Exact copy, no pictures: return all the data below as written.

^^^^^^^^^^^^^^^^

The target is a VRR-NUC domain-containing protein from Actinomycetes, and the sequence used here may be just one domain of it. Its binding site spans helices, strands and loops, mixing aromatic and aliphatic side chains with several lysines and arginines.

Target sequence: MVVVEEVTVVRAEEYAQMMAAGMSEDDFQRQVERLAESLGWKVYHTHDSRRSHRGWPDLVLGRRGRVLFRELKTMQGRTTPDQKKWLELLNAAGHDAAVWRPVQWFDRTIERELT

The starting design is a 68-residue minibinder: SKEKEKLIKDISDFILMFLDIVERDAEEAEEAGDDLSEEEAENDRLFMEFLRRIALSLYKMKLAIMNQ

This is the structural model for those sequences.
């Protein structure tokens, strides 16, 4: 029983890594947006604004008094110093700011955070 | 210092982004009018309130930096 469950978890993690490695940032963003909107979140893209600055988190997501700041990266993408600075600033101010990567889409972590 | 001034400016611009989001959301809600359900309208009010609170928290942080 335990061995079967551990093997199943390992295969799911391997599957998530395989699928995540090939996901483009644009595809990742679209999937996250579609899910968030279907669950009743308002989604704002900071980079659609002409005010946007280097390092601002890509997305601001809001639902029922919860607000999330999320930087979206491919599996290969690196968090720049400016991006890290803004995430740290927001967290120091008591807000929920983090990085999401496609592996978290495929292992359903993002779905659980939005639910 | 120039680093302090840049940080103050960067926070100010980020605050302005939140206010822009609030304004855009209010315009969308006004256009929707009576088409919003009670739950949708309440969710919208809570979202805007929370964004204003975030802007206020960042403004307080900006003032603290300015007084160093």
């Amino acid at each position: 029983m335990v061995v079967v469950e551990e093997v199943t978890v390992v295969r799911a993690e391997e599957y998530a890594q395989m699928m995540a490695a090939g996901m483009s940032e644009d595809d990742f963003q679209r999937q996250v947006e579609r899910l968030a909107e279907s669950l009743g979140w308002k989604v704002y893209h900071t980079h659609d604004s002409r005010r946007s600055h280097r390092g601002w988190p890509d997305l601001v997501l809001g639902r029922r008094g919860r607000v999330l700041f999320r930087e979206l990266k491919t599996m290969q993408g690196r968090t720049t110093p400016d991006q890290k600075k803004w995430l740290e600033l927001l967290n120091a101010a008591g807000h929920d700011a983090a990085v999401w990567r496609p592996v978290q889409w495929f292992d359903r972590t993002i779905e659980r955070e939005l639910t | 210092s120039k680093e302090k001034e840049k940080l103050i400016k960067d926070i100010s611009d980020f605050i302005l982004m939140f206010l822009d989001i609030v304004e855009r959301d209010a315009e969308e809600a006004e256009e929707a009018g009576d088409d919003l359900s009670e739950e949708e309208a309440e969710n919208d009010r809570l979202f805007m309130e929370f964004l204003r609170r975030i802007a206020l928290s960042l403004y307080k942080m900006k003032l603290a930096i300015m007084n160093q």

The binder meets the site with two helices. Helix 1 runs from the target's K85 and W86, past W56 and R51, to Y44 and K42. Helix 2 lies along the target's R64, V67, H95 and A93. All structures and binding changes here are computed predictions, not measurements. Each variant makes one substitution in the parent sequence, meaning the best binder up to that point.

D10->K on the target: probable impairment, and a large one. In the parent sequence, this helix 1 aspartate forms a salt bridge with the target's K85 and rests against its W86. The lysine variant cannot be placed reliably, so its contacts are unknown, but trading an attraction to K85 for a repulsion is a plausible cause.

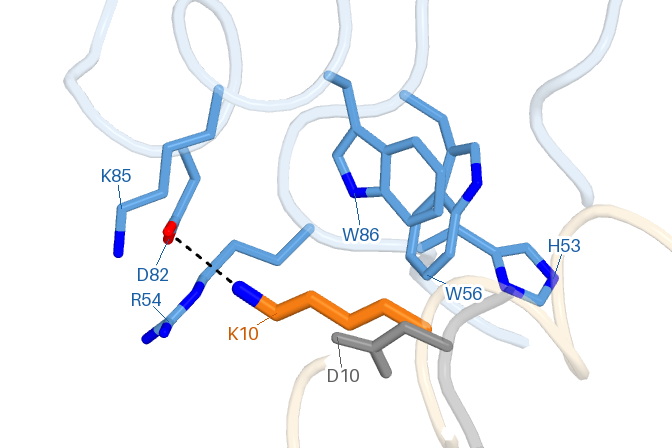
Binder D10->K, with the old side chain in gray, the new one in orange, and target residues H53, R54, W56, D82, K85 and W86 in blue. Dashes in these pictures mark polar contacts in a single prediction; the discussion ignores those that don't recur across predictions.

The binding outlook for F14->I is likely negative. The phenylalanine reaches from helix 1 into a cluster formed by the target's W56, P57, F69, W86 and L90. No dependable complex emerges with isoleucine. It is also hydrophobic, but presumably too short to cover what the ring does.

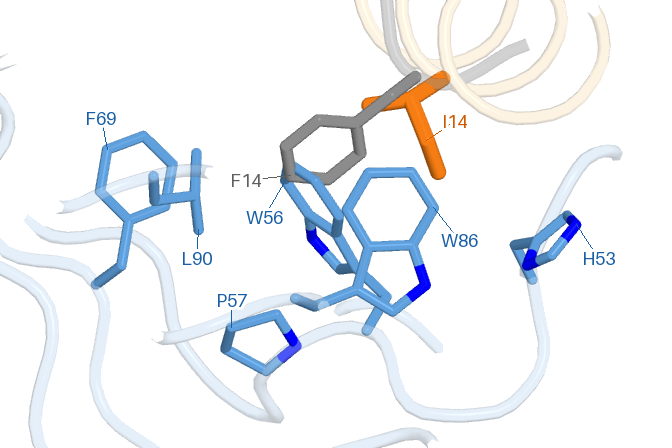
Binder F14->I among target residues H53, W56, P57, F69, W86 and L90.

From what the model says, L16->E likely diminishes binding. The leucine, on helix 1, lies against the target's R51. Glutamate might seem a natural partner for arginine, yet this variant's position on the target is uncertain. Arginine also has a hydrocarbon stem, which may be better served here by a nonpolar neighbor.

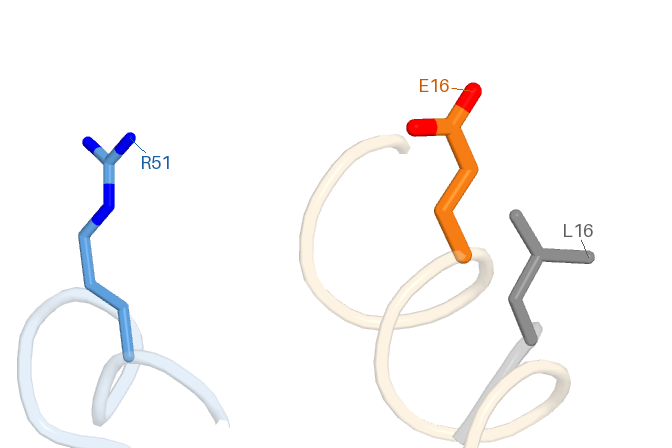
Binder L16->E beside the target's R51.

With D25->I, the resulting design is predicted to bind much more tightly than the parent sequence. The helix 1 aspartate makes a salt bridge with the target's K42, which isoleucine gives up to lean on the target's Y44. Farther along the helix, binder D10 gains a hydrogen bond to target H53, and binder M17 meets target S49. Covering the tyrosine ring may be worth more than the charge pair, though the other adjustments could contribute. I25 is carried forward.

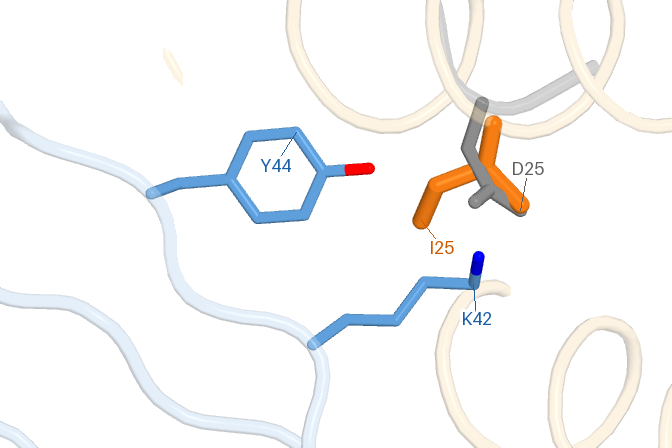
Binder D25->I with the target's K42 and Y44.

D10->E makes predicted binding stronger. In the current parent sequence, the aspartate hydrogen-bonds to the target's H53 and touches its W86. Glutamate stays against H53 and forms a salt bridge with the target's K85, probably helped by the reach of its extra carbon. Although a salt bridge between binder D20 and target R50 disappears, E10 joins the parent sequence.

^^^^^^^^^^^^^^^^

TASK RESULT
The target is a VRR-NUC domain-containing protein from Actinomycetes, and the sequence used here may be just one domain of it. Its binding site spans helices, strands and loops, mixing aromatic and aliphatic side chains with several lysines and arginines.

Target sequence: MVVVEEVTVVRAEEYAQMMAAGMSEDDFQRQVERLAESLGWKVYHTHDSRRSHRGWPDLVLGRRGRVLFRELKTMQGRTTPDQKKWLELLNAAGHDAAVWRPVQWFDRTIERELT

The starting design is a 68-residue minibinder: SKEKEKLIKDISDFILMFLDIVERDAEEAEEAGDDLSEEEAENDRLFMEFLRRIALSLYKMKLAIMNQ

This is the structural model for those sequences.
């Protein structure tokens, strides 16, 4: 029983890594947006604004008094110093700011955070 | 210092982004009018309130930096 469950978890993690490695940032963003909107979140893209600055988190997501700041990266993408600075600033101010990567889409972590 | 001034400016611009989001959301809600359900309208009010609170928290942080 335990061995079967551990093997199943390992295969799911391997599957998530395989699928995540090939996901483009644009595809990742679209999937996250579609899910968030279907669950009743308002989604704002900071980079659609002409005010946007280097390092601002890509997305601001809001639902029922919860607000999330999320930087979206491919599996290969690196968090720049400016991006890290803004995430740290927001967290120091008591807000929920983090990085999401496609592996978290495929292992359903993002779905659980939005639910 | 120039680093302090840049940080103050960067926070100010980020605050302005939140206010822009609030304004855009209010315009969308006004256009929707009576088409919003009670739950949708309440969710919208809570979202805007929370964004204003975030802007206020960042403004307080900006003032603290300015007084160093």
């Amino acid at each position: 029983m335990v061995v079967v469950e551990e093997v199943t978890v390992v295969r799911a993690e391997e599957y998530a890594q395989m699928m995540a490695a090939g996901m483009s940032e644009d595809d990742f963003q679209r999937q996250v947006e579609r899910l968030a909107e279907s669950l009743g979140w308002k989604v704002y893209h900071t980079h659609d604004s002409r005010r946007s600055h280097r390092g601002w988190p890509d997305l601001v997501l809001g639902r029922r008094g919860r607000v999330l700041f999320r930087e979206l990266k491919t599996m290969q993408g690196r968090t720049t110093p400016d991006q890290k600075k803004w995430l740290e600033l927001l967290n120091a101010a008591g807000h929920d700011a983090a990085v999401w990567r496609p592996v978290q889409w495929f292992d359903r972590t993002i779905e659980r955070e939005l639910t | 210092s120039k680093e302090k001034e840049k940080l103050i400016k960067d926070i100010s611009d980020f605050i302005l982004m939140f206010l822009d989001i609030v304004e855009r959301d209010a315009e969308e809600a006004e256009e929707a009018g009576d088409d919003l359900s009670e739950e949708e309208a309440e969710n919208d009010r809570l979202f805007m309130e929370f964004l204003r609170r975030i802007a206020l928290s960042l403004y307080k942080m900006k003032l603290a930096i300015m007084n160093q």

The binder meets the site with two helices. Helix 1 runs from the target's K85 and W86, past W56 and R51, to Y44 and K42. Helix 2 lies along the target's R64, V67, H95 and A93. All structures and binding changes here are computed predictions, not measurements. Each variant makes one substitution in the parent sequence, meaning the best binder up to that point.

D10->K on the target: probable impairment, and a large one. In the parent sequence, this helix 1 aspartate forms a salt bridge with the target's K85 and rests against its W86. The lysine variant cannot be placed reliably, so its contacts are unknown, but trading an attraction to K85 for a repulsion is a plausible cause.

Binder D10->K, with the old side chain in gray, the new one in orange, and target residues H53, R54, W56, D82, K85 and W86 in blue. Dashes in these pictures mark polar contacts in a single prediction; the discussion ignores those that don't recur across predictions.

The binding outlook for F14->I is likely negative. The phenylalanine reaches from helix 1 into a cluster formed by the target's W56, P57, F69, W86 and L90. No dependable complex emerges with isoleucine. It is also hydrophobic, but presumably too short to cover what the ring does.

Binder F14->I among target residues H53, W56, P57, F69, W86 and L90.

From what the model says, L16->E likely diminishes binding. The leucine, on helix 1, lies against the target's R51. Glutamate might seem a natural partner for arginine, yet this variant's position on the target is uncertain. Arginine also has a hydrocarbon stem, which may be better served here by a nonpolar neighbor.

Binder L16->E beside the target's R51.

With D25->I, the resulting design is predicted to bind much more tightly than the parent sequence. The helix 1 aspartate makes a salt bridge with the target's K42, which isoleucine gives up to lean on the target's Y44. Farther along the helix, binder D10 gains a hydrogen bond to target H53, and binder M17 meets target S49. Covering the tyrosine ring may be worth more than the charge pair, though the other adjustments could contribute. I25 is carried forward.

Binder D25->I with the target's K42 and Y44.

D10->E makes predicted binding stronger. In the current parent sequence, the aspartate hydrogen-bonds to the target's H53 and touches its W86. Glutamate stays against H53 and forms a salt bridge with the target's K85, probably helped by the reach of its extra carbon. Although a salt bridge between binder D20 and target R50 disappears, E10 joins the parent sequence.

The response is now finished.